他伸手抚摸我的脸,一遍又一遍,眼里满是沉沉的目光,有些混沌,我无法看清他的想法,他在想什么,他要做什么。
我拉下他的手,“为什么是我,陈先生?”
他久久地沉凝地望着我,幽幽开口,“因为你是我的光明和黑暗。”
三十六
我目送陈旭阳离开,我原以为他到这儿是来消遣的,没想到这消遣是建立在利益之上的;他的真正目的是来谈关于入股这间闻名的温泉浴场的事宜;我对着他的背影直翻白眼,这个唯利是图的商人。
转过脸正想看看窗外的风景,却看到一双细长的眼,黑色的瞳孔闪着璀璨的光芒,眼神中又透着些许冷漠和高傲仔细看甚至还有些不经意的轻佻。
但转瞬,那双眼就溢出了笑意。
郑逍南。
我心里一慌,只见他穿着一身白色的宽大浴袍,站在窗外,衣角随着轻风悠悠飘动,乍一看竟有几分仙风道骨的味道;这身随意的衣裳却让他穿地风雅无比。

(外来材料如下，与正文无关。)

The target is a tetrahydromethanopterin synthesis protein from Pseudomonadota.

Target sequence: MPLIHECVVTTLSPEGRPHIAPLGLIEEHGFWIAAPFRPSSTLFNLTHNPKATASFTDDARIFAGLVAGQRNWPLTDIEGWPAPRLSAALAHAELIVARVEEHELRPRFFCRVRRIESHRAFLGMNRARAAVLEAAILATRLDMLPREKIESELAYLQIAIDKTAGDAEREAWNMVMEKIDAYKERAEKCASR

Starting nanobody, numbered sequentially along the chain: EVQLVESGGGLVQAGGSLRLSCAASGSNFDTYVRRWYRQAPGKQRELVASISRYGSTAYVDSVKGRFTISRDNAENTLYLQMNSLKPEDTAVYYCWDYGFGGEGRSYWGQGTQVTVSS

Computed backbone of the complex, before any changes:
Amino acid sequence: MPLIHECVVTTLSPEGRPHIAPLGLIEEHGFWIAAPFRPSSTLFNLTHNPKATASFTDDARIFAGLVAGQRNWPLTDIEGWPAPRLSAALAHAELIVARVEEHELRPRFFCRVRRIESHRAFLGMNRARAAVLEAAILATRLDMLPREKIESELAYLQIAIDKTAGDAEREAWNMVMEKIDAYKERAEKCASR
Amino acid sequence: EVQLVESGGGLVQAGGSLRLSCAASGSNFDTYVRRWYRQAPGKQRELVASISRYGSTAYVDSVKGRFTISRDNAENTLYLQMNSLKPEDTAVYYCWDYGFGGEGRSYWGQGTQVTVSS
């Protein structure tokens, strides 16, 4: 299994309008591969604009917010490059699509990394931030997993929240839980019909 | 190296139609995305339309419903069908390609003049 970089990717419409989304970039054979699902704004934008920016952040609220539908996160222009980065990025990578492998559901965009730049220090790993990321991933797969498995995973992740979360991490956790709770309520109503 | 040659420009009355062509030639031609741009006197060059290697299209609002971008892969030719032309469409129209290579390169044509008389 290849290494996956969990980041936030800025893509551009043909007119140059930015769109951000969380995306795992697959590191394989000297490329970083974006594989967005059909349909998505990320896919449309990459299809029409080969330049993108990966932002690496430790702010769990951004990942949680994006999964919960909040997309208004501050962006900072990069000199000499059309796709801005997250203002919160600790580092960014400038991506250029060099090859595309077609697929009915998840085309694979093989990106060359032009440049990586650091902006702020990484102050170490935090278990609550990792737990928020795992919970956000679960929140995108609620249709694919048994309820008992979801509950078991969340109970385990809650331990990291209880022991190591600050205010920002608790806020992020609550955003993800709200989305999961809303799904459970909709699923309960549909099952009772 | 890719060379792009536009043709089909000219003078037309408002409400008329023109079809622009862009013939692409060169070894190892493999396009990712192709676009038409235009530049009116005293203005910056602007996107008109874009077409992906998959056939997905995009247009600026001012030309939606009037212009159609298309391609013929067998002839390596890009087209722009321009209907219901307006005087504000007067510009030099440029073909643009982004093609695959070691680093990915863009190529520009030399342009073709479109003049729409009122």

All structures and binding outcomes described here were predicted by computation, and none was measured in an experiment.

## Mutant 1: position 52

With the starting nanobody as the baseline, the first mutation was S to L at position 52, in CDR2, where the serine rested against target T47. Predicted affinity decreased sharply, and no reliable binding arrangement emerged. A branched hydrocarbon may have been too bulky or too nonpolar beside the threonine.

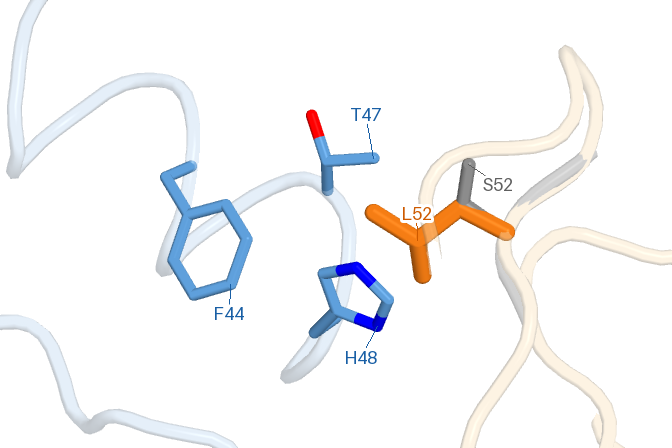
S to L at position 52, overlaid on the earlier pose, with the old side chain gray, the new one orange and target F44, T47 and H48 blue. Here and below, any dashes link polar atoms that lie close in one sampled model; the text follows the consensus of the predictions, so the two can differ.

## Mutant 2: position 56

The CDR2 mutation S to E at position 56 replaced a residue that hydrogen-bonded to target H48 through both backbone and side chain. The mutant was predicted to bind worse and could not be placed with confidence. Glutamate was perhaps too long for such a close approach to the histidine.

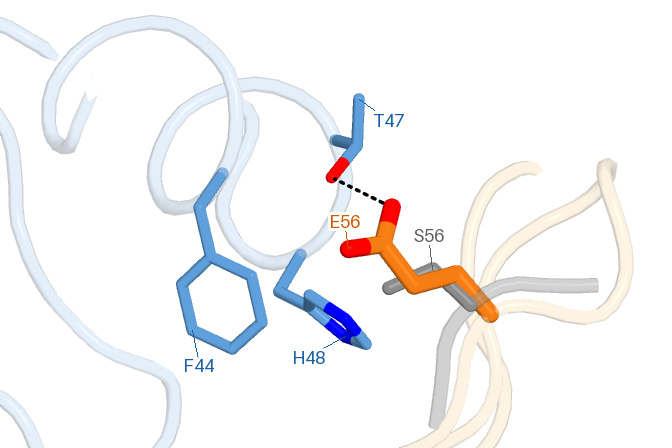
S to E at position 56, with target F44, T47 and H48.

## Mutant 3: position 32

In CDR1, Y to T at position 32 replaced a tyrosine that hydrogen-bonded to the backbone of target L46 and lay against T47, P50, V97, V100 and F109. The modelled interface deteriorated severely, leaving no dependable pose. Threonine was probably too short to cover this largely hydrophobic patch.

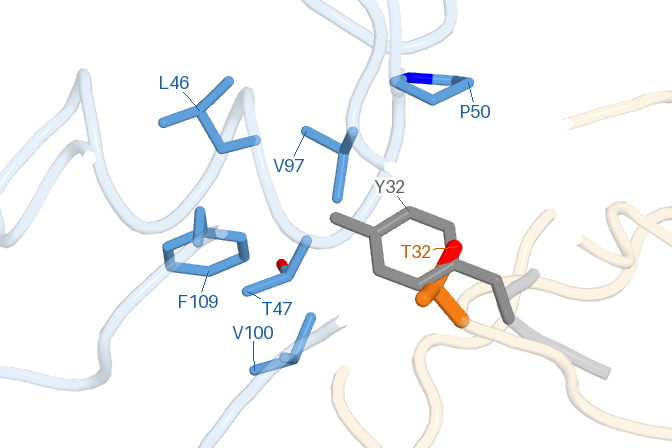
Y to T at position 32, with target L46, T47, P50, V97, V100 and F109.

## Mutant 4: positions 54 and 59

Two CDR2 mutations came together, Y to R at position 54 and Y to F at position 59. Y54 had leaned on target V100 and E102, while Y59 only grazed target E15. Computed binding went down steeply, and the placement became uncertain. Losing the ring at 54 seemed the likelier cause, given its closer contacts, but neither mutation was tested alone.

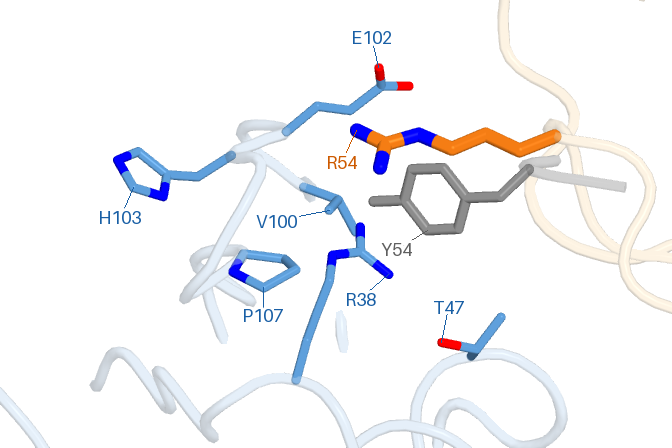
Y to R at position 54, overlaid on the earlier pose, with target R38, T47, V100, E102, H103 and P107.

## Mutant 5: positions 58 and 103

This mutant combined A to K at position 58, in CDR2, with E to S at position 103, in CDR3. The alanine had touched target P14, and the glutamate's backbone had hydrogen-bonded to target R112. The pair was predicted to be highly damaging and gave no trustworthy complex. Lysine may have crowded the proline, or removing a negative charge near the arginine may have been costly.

他对我微笑着向门口走来,我反射性地一下站起来,转身就走。
我不能见他,可又一下理不出不见他的理由,只是觉得一阵阵的羞耻,红潮在我脸上泛滥开来,如果他问我,我该怎么回答,为什么在这里为什么和陈旭阳在一起,我无法回答任何一个问题。
荒谬!从始至终所有的事都很荒谬。
我抱着脑袋疾步走,可身后却传来同样急促的脚步声,我回头才发现他竟跟了上来。
我对这个地方还不熟,为了摆脱郑逍南,我只得一个劲地乱窜。
也不知道窜到了什么地方,忽然一道人影从我身边掠过,携带着一阵腥风,我下意识捂住了鼻子,可还未等我弄明白怎么回事,又一道人影飞了过去。
两道影子纠缠在一起,只听得前面传来哎呀一声,便是一道血光闪过。
有什么东西飞溅到了我的身上,我低头看,只见浴袍的下摆染上了一抹猩红。
血!
我赶紧抬头想看清楚在这短短片刻之间到底发生了什么。